SUPPLIED MATERIAL
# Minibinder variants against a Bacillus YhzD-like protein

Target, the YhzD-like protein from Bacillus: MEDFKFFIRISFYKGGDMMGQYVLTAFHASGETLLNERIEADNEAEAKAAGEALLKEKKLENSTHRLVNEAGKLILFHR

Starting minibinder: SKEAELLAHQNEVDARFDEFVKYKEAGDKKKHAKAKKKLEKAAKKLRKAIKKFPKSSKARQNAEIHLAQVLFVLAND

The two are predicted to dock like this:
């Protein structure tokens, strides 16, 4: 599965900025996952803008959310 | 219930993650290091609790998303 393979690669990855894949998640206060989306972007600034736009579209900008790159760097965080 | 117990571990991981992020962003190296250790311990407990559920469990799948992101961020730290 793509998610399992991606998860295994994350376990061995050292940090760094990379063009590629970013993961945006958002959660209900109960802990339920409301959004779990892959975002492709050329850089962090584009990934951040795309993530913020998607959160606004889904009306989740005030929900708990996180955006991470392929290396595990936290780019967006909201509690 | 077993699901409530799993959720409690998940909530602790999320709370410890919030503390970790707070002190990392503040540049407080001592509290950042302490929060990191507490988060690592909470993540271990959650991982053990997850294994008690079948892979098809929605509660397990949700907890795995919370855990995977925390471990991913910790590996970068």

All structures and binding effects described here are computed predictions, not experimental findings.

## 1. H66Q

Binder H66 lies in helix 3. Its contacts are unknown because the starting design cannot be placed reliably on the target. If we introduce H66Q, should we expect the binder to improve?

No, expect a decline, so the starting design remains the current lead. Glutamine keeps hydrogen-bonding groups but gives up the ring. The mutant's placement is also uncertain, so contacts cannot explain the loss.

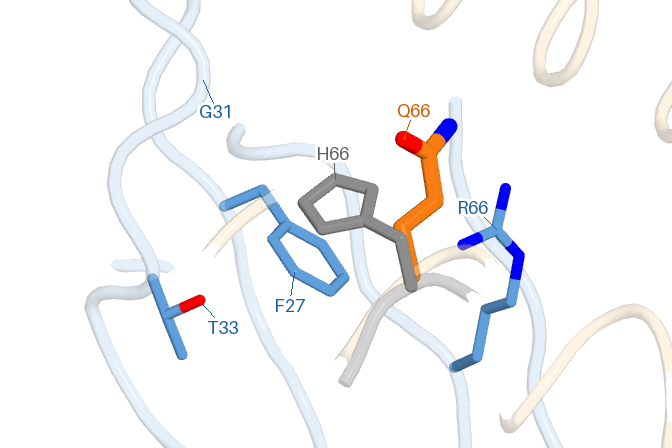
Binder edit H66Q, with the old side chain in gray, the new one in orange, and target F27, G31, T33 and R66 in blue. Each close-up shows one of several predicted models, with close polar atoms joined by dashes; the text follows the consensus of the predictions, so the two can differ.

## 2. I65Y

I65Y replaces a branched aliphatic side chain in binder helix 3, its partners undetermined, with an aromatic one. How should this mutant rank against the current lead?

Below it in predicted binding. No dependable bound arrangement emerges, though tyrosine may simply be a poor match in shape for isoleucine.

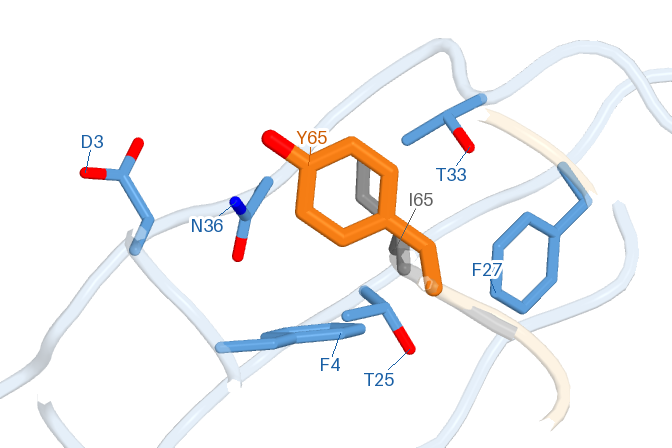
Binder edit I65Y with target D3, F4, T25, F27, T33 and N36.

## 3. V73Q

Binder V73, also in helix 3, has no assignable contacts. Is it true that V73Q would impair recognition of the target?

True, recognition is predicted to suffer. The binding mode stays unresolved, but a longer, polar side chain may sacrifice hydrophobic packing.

REQUIREMENT
Give the number of lines in the data that contain "side", with no other words.

FINAL ANSWER
3